中小企業施策研究会1月例会
「信用保証業務勉強会」
城東支部 小川 良佳
1月9日に開催された例会では、東京信用保証協会の経営支援部経営支援課長の掛札峰雄氏と経営支援課課長代理の草壁大輔氏をお招きして信用保証業務に関する勉強会を行った。
信用保証業務に関する現状と最新の制度について講演をいただいた。講演後の質疑応答、意見交換では、金融機関に勤務する会員、実務上で事業者の課題に直面している会員からの具体的な質問があり、活発なやりとりがあった。要点は以下の通り。
- 信用保証制度の種類、利用の要件
- 信用保証制度には、全国統一の制度、都の制度、区市町の制度の大きく3分類がある。
- 保証審査では、保証資格、資金使途、返済能力、経営者、企業の特徴、プロパーの支援状況などを信用力として審査する。
- 制度の利用には、企業規模(資本金、従業員数)、許認可(営業に必要な場合)、所在地などの要件があり、また外国人に対する保証、その他の留意点について説明を受ける。
- ニーズ別保証制度
- コロナ、ウクライナ、円安、エネルギーなどに対応する制度、金融機関の伴走支援制度、小規模事業者向けの小口制度、SDGs推進応援制度、創業、事業承継に関する制度等々があり説明を受ける。
- 事業承継に関しては、事業承継一般、事業承継経営者保証不要型(承継の時期、財務上の要件は有)、事業承継個人型(都道府県知事の認定)といった課題別の数種類のメニューがある。
- 金融機関の伴走支援を活用する場合、経営行動計画書(ロカベン:企業の経営状況の診断書)の提出が必要となる。
- 小口の都の資金も数種類もあり利用頻度が高い。
- 借入口数を一本化したいといった希望、各種相談も対応可能となっている。
- 都の保証料補助と区市町の利子補給を併用できる場合もある。利子補給、保証料補助のある都、区市町制度の利用も可能、申込みに時間を要するケースもあり、考慮して申請する。
- 経営者保証改革
- 国の経営者保証改革に沿って、経営者保証のない制度(金融機関連携型、財務要件型など)もあり、創業時、事業承継時にも経営者保証を不要とする制度も創設されている。
- 事業者は、既存の経営者保証に関する相談を受けることができる。
- 経営支援
- 企業サポート推進プロジェクトとは、中小企業診断士、税理士などの専門家を無料で派遣する制度であり、中小企業者の持つ課題に合わせ3~5回の専門家派遣を受けることができる。

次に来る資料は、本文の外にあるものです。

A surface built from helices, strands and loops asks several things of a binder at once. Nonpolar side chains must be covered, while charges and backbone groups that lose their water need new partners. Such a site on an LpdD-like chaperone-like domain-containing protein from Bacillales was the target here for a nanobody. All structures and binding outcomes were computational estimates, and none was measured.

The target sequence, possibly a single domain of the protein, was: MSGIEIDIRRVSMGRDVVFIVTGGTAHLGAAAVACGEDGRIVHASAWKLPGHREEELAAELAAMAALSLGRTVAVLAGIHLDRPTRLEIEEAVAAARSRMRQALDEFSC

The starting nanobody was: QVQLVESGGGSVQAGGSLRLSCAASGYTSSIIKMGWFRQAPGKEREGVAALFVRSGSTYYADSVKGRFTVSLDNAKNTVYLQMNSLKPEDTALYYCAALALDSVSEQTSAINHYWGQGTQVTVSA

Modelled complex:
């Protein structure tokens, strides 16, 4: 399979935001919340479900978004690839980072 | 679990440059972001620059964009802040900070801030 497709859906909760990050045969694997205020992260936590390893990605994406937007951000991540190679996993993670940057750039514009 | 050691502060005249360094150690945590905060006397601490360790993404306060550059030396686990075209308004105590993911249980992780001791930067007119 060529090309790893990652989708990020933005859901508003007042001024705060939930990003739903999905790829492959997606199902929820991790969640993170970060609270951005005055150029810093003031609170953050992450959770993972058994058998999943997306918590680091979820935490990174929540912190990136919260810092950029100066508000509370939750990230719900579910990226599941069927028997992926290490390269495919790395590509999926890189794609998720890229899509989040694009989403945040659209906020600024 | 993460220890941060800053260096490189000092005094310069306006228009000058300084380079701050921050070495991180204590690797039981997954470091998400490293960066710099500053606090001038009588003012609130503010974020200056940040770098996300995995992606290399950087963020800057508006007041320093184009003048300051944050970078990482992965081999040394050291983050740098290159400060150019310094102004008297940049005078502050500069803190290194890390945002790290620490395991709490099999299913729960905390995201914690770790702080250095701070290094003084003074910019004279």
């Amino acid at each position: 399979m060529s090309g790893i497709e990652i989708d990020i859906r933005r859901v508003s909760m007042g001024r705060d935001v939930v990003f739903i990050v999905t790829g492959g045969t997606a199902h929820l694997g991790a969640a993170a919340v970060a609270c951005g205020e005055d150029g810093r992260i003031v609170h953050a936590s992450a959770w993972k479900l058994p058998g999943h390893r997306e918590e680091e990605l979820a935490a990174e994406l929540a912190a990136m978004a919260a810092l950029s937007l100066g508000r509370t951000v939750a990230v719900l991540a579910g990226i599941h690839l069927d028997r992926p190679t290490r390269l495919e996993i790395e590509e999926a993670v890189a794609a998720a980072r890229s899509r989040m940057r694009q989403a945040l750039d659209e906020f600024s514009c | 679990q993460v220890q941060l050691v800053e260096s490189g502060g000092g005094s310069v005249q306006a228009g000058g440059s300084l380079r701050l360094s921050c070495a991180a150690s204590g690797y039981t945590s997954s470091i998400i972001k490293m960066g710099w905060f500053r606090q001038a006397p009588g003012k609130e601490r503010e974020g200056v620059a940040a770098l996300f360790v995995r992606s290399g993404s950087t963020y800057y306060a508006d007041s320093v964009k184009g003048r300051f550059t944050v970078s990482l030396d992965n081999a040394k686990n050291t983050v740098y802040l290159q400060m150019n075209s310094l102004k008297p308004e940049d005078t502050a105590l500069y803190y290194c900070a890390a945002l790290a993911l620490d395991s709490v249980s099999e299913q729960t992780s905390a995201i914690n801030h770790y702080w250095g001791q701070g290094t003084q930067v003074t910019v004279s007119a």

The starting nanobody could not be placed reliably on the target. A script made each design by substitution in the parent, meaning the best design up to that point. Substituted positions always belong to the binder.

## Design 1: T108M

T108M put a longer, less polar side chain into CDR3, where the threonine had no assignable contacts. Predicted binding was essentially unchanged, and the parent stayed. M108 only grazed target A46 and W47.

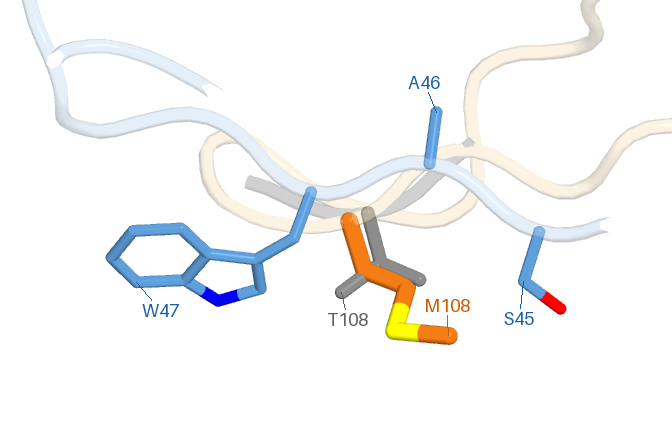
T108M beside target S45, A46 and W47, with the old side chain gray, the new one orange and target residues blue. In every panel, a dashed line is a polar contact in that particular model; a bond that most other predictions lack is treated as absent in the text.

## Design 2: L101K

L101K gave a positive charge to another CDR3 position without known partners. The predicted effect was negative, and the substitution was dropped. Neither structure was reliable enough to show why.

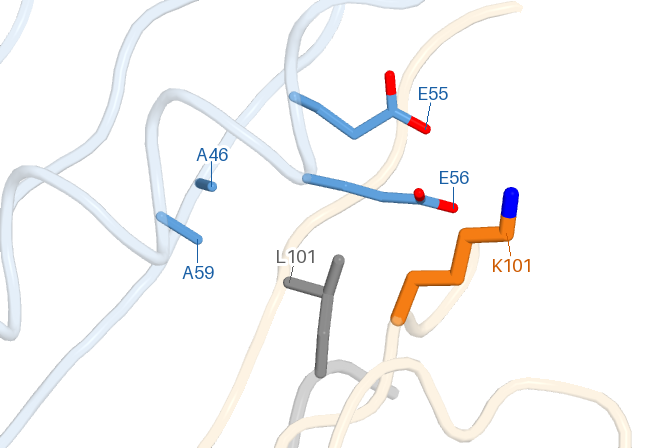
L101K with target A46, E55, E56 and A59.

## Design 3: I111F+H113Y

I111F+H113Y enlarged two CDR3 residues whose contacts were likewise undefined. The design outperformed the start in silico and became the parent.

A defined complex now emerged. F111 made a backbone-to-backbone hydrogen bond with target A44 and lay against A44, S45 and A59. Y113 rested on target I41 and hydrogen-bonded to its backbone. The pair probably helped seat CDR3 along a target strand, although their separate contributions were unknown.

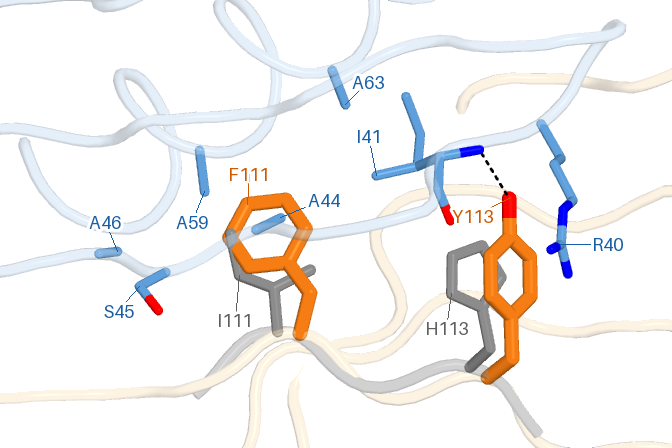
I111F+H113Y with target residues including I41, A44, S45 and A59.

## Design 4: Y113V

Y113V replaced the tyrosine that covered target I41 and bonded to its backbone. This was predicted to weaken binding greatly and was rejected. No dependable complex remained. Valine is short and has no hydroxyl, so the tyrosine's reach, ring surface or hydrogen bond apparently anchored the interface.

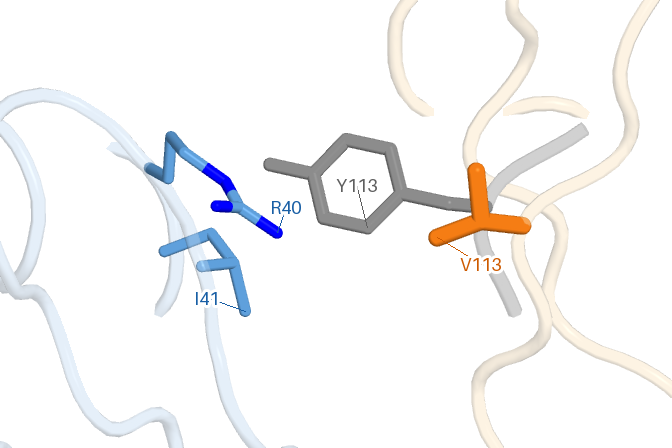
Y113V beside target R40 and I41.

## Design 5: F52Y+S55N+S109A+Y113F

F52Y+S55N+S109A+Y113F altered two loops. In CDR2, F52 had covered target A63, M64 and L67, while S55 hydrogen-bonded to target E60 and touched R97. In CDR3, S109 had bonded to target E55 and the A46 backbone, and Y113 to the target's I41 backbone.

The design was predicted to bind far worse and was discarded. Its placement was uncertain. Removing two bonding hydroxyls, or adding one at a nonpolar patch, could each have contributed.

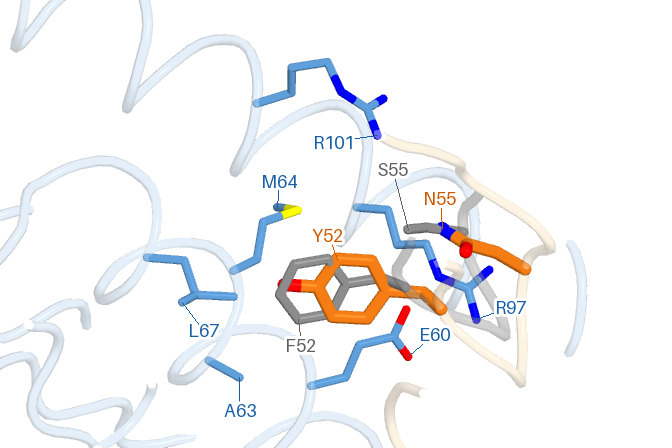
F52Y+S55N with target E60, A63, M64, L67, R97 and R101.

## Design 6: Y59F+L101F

- 経営サポート会議とは、信用保証協会が事務局となって開催されるバンクミーティングのことで、経営改善に積極的に取り組む事業者と取引金融機関とが一堂に会し、経営改善計画などの情報共有や意見交換を行う場である。経営者が強い改善意欲を持っている場合やいずれかの取引金融機関の支援が見込める場合などに利用できる。
- 東京応援パッケージとは「企業サポート推進プロジェクト」の計画策定支援と「経営サポート会議」をパッケージにした支援策となる。
- 中小企業応援パッケージ(国の支援の方向性)
- 経営改善フェーズにおける経営支援改善の強化、経営者保証改革の促進(経営者保証不要時の時限的な保証料の負担軽減策)、金融機関が経営者保証を徴求する手続きに対する監督強化、再チャレンジ支援としての求償権消滅保証の運用改善などが実施される。